Are there other circumstances in which an employer can deny an employee on FMLA leave reinstatement to their job?
In addition to denying reinstatement in certain circumstances to “key” employees, employers are not required to continue FMLA benefits or reinstate employees who would have been laid off or otherwise had their employment terminated had they continued to work during the FMLA leave period as, for example, due to a general layoff.  Employees who give unequivocal notice that they do not intend to return to work lose their entitlement to FMLA leave. Employees who are unable to return to work and have exhausted their 12 weeks of FMLA leave in the designated “12-month period” no longer have FMLA protections of leave or job restoration.
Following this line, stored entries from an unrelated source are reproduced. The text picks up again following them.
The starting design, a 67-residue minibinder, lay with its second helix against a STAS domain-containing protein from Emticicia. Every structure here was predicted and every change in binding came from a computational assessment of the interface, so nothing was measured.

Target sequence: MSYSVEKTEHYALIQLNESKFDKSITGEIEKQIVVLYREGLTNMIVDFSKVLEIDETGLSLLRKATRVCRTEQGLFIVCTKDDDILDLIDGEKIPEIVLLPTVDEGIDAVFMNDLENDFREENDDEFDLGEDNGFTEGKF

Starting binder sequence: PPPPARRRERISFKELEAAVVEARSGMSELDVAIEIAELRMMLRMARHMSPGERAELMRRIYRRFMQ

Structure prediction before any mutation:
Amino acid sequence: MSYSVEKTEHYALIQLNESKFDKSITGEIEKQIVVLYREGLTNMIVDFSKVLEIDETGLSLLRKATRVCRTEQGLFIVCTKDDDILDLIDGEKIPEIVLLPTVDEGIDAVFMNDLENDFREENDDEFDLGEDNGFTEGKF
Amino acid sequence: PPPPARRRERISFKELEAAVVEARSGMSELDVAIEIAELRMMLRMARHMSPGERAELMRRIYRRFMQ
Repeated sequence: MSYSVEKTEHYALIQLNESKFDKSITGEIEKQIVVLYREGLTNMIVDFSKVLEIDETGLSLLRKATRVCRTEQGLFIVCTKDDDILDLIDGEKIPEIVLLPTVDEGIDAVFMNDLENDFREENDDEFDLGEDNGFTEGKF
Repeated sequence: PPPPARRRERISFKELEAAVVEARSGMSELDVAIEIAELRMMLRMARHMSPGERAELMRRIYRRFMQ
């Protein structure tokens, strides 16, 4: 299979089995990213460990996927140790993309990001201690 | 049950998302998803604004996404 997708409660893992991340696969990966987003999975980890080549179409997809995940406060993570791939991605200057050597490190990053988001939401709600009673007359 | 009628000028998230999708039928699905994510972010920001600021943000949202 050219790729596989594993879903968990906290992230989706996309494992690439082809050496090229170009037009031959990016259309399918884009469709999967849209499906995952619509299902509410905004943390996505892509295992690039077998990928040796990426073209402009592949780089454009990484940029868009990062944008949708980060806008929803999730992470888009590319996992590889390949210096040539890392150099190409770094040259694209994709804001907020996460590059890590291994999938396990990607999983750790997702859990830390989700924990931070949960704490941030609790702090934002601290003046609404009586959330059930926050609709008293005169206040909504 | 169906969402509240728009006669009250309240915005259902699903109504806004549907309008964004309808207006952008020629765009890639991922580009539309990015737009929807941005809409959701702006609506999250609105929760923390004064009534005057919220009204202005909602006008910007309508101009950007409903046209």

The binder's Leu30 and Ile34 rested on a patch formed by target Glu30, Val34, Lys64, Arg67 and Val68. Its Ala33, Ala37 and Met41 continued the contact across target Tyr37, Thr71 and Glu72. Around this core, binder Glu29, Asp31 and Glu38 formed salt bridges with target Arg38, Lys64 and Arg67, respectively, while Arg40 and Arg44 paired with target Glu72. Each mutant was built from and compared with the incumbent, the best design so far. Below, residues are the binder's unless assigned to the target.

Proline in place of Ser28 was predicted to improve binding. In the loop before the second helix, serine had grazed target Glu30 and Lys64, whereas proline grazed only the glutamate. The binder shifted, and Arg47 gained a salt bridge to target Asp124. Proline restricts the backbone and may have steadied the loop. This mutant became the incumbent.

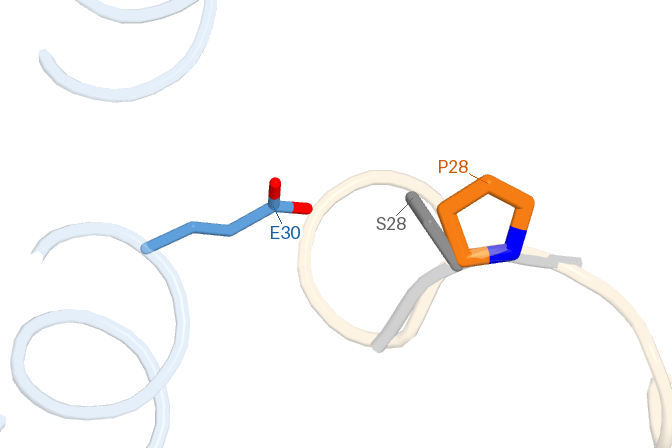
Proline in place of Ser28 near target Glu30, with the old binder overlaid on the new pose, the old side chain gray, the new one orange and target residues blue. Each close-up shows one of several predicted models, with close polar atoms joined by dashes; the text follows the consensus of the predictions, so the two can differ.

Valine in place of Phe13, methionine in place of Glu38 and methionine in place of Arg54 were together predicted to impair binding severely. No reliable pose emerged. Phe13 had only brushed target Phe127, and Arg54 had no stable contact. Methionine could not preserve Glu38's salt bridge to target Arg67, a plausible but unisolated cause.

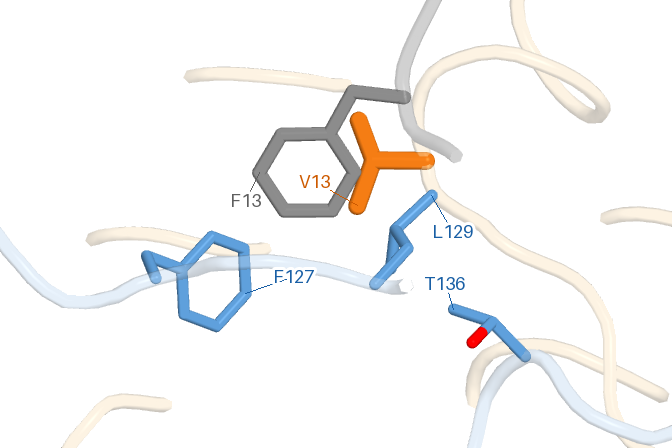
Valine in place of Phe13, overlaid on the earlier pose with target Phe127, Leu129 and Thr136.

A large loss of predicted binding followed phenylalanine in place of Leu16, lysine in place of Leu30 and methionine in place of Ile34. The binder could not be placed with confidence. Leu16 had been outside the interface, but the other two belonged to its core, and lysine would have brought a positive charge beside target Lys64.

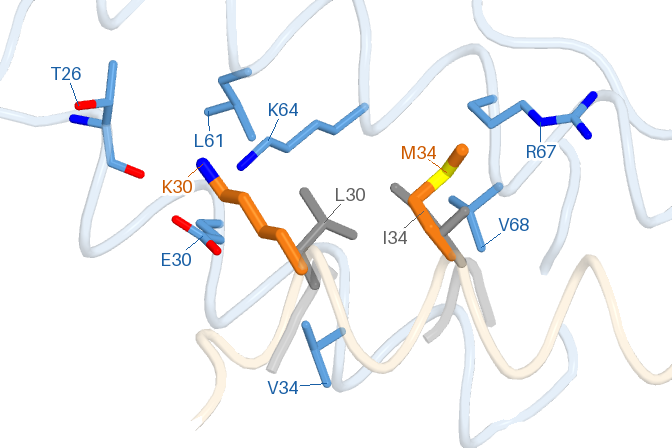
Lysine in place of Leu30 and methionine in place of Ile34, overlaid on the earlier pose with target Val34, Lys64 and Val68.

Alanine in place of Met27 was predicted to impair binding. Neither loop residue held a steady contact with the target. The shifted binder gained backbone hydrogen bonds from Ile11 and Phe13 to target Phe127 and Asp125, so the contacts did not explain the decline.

Under certain circumstances, employers who advise employees experiencing a serious health condition that they will require a medical certificate of fitness for duty to return to work may deny reinstatement to an employee who fails to provide the certification or may delay reinstatement until the certification is submitted.

Can an employer fire an employee for complaining about a violation of FMLA?
No. Nor can the employer take any other adverse employment action on this basis. It is unlawful for any employer to discharge or otherwise discriminate against an employee for opposing a practice made unlawful under FMLA.